[Source records]
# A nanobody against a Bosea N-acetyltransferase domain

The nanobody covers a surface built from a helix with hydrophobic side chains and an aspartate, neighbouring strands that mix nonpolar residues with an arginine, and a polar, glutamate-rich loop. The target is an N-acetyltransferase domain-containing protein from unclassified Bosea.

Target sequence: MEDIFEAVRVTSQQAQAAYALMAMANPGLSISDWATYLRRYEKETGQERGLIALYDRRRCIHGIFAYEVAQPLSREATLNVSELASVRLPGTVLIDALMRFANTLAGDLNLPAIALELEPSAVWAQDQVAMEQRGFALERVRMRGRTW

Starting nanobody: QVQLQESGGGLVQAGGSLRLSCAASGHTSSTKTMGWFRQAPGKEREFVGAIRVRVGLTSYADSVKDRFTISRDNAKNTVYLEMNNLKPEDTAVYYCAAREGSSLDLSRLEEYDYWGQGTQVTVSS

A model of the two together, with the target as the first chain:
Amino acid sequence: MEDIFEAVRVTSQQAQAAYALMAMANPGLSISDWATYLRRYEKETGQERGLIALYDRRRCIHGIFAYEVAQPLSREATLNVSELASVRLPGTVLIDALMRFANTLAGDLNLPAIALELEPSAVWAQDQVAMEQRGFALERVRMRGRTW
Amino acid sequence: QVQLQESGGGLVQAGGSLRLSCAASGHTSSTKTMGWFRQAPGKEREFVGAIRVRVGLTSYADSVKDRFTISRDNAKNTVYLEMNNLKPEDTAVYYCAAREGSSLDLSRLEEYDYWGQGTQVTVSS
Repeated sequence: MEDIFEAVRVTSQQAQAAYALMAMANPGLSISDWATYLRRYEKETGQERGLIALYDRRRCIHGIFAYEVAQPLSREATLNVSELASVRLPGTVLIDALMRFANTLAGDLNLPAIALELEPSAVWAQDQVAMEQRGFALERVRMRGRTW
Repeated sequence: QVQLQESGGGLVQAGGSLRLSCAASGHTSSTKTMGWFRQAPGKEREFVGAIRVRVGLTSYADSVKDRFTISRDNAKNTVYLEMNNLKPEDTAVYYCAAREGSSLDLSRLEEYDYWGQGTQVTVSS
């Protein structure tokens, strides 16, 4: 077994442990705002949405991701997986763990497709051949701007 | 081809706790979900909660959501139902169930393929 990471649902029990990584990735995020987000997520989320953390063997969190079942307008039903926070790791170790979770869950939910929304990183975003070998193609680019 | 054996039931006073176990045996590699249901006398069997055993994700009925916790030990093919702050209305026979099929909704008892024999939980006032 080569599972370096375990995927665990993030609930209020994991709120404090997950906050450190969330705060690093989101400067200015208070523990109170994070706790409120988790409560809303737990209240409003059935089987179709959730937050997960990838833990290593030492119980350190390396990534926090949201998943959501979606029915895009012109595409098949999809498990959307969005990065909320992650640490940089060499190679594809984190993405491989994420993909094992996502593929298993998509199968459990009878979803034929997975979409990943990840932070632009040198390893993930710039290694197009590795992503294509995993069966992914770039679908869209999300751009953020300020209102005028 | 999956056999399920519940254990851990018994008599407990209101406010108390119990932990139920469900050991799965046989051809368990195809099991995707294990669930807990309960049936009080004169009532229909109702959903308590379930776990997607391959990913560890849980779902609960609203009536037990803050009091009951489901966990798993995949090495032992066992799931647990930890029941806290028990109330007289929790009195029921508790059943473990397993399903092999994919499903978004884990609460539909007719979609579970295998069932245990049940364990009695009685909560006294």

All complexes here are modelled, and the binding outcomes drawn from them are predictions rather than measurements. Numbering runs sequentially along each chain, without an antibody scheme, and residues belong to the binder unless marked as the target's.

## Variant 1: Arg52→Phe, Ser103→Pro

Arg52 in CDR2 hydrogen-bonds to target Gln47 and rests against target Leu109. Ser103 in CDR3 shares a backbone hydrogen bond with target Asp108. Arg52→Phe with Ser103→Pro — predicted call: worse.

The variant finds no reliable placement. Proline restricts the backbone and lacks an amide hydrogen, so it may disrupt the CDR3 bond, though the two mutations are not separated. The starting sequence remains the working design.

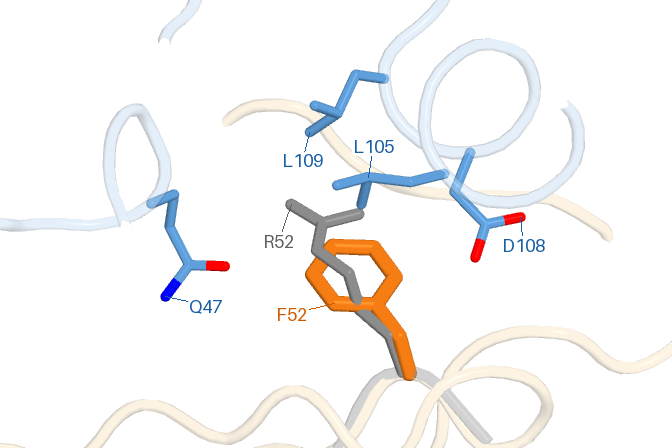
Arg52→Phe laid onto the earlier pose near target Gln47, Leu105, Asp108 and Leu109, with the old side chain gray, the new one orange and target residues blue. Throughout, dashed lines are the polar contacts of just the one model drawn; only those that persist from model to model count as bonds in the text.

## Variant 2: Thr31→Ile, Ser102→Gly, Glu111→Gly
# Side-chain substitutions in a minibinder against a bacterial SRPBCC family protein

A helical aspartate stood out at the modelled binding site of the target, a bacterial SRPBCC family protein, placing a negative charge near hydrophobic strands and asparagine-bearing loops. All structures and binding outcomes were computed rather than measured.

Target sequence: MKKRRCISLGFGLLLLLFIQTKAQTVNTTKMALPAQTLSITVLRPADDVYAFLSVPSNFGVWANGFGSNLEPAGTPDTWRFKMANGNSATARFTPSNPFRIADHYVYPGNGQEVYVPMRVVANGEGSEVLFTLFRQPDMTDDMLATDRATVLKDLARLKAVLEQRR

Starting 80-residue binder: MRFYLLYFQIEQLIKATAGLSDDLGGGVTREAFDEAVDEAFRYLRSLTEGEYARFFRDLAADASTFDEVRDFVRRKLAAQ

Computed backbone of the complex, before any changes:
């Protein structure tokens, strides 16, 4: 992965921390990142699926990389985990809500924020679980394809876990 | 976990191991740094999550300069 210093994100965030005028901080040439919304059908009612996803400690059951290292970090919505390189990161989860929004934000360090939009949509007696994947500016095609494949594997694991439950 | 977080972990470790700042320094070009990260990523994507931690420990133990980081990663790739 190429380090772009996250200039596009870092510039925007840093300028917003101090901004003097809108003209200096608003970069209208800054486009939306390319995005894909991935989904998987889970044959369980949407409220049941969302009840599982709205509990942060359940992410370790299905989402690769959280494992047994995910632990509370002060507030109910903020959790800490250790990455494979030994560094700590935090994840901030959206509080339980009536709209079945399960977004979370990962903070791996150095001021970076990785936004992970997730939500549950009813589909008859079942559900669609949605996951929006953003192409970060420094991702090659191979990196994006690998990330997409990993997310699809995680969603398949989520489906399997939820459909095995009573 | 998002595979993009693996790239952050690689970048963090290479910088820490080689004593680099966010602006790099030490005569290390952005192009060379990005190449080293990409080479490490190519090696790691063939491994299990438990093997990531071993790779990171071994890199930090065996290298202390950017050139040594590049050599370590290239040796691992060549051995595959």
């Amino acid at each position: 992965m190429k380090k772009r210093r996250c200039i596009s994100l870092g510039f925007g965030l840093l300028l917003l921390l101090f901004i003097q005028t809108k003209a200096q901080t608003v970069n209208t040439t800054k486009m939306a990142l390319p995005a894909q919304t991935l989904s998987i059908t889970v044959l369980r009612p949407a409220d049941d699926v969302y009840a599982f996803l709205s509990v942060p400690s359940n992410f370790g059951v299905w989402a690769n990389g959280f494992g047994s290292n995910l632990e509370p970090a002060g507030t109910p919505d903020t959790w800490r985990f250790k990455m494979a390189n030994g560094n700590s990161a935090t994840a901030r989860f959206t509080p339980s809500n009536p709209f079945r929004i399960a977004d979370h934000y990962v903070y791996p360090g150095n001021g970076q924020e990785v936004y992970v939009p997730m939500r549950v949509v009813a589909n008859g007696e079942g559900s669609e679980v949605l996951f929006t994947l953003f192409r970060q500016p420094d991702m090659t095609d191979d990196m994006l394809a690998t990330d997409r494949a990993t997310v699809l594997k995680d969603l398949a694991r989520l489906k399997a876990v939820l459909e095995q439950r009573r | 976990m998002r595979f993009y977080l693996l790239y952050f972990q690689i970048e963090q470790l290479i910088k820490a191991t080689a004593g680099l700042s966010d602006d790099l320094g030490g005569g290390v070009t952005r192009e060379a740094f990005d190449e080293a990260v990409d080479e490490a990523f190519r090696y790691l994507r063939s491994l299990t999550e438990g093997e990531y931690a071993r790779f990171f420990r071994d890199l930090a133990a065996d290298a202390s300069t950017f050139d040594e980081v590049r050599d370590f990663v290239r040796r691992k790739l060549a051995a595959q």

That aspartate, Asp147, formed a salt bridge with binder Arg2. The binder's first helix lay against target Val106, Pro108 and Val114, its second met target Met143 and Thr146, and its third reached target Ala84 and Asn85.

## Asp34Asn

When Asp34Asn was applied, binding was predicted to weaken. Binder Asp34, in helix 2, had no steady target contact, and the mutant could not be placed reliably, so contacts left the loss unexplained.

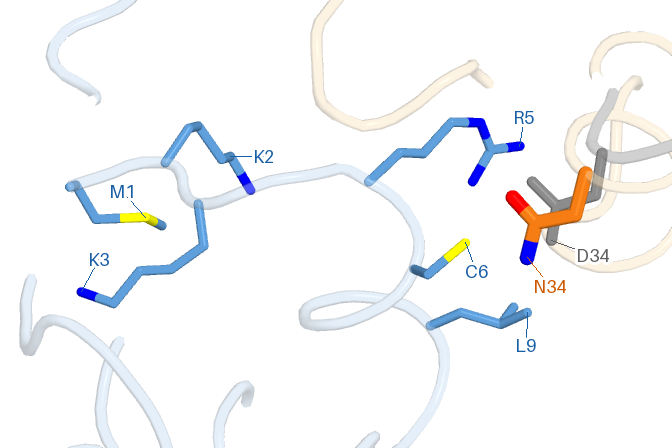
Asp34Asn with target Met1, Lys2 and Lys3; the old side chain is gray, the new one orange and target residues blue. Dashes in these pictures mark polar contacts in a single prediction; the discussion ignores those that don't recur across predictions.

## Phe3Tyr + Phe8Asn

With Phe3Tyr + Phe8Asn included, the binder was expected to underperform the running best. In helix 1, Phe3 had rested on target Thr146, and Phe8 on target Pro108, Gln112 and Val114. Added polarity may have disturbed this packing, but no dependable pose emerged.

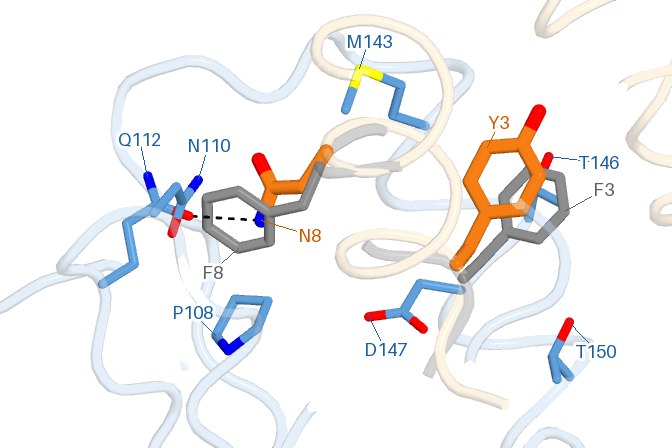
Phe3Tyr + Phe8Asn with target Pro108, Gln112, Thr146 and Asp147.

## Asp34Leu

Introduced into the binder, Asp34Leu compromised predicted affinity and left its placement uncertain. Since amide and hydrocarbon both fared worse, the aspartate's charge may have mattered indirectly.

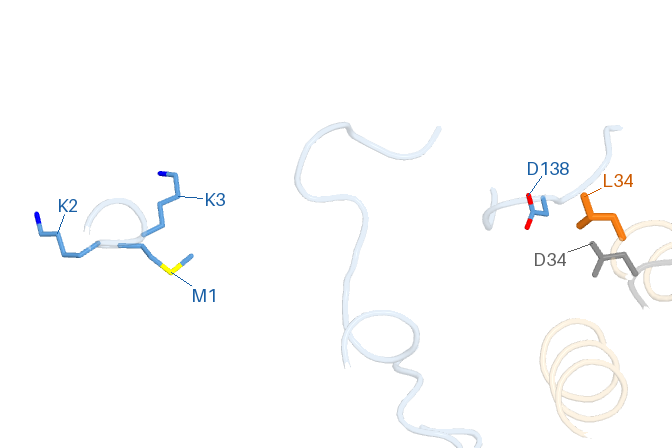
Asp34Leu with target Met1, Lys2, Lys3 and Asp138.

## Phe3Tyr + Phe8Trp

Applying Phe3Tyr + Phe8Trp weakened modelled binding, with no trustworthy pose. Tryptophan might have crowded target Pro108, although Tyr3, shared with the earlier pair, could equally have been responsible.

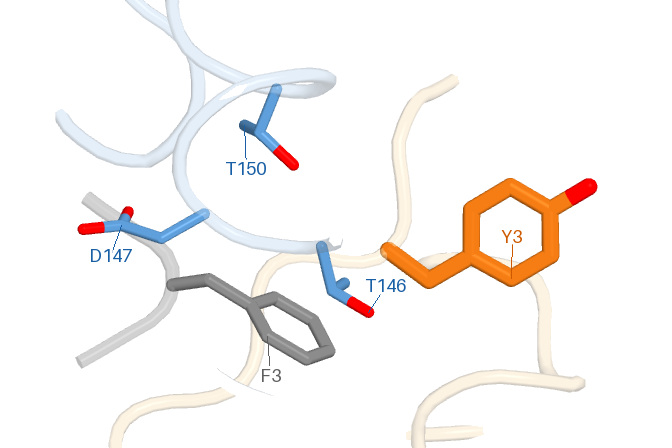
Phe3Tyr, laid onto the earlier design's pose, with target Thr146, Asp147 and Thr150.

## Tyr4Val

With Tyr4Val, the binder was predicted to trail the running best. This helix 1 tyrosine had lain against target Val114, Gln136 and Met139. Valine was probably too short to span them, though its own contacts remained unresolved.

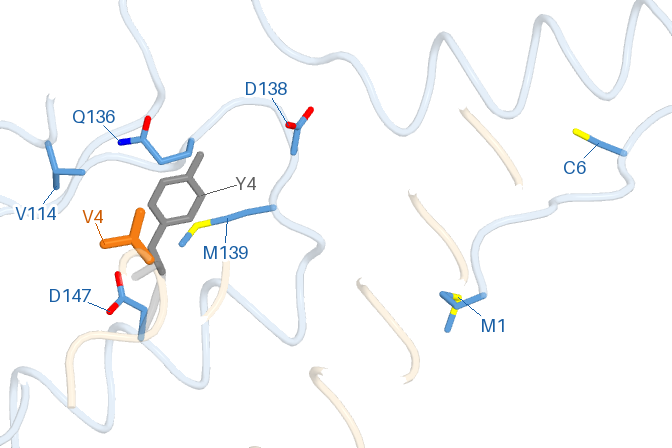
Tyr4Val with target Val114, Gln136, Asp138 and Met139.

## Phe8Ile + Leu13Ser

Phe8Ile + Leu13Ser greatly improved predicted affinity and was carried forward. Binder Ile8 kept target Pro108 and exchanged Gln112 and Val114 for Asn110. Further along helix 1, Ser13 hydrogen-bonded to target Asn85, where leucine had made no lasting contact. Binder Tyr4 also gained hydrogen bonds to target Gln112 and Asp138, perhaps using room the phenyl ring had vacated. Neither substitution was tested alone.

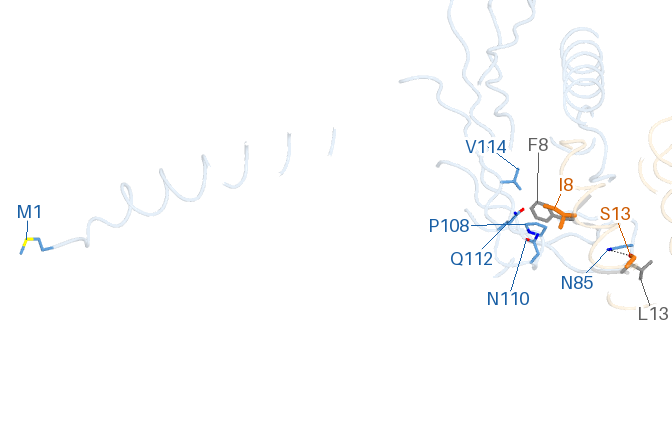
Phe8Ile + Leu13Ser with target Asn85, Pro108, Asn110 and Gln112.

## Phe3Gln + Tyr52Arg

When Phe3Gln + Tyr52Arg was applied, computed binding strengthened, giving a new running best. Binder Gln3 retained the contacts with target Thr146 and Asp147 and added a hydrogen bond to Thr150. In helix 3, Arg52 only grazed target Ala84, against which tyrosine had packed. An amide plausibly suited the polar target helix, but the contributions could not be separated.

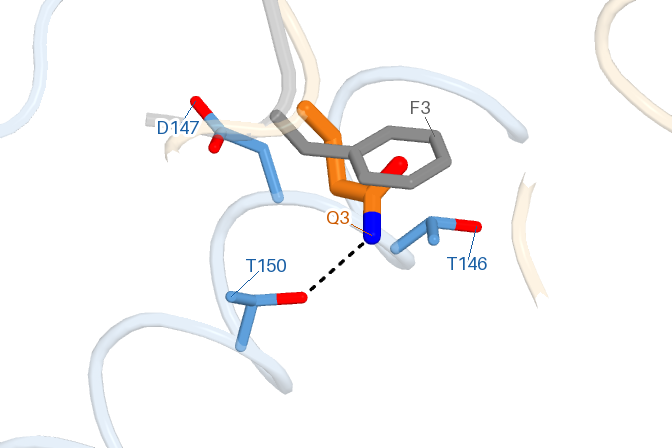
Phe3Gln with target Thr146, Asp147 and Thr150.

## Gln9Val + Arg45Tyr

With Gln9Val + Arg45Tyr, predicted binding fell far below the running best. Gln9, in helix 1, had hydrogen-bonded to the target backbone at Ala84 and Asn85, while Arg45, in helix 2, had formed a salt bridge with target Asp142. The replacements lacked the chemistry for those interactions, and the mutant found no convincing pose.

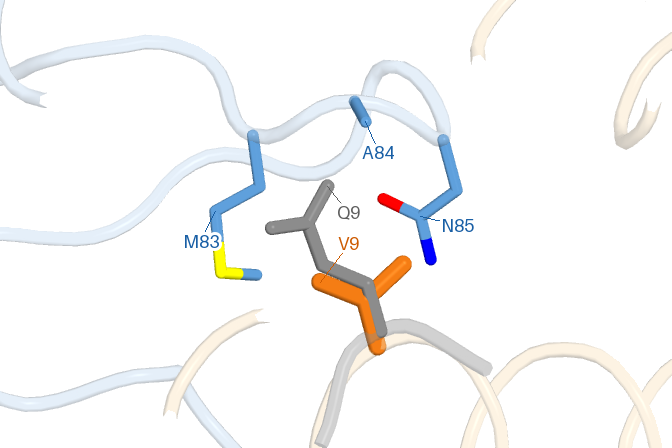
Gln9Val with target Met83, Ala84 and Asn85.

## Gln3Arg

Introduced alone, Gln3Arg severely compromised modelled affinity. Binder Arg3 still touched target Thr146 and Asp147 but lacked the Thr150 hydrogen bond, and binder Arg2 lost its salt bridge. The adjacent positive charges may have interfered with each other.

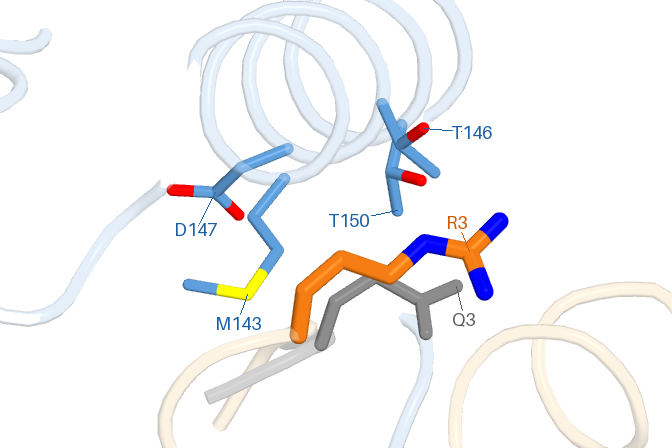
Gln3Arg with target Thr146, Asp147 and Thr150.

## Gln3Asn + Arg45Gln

§ Action item
Scan the data for lines containing "acetyltransferase" and copy all of them.

§ Answer to this problem
# A nanobody against a Bosea N-acetyltransferase domain
The nanobody covers a surface built from a helix with hydrophobic side chains and an aspartate, neighbouring strands that mix nonpolar residues with an arginine, and a polar, glutamate-rich loop. The target is an N-acetyltransferase domain-containing protein from unclassified Bosea.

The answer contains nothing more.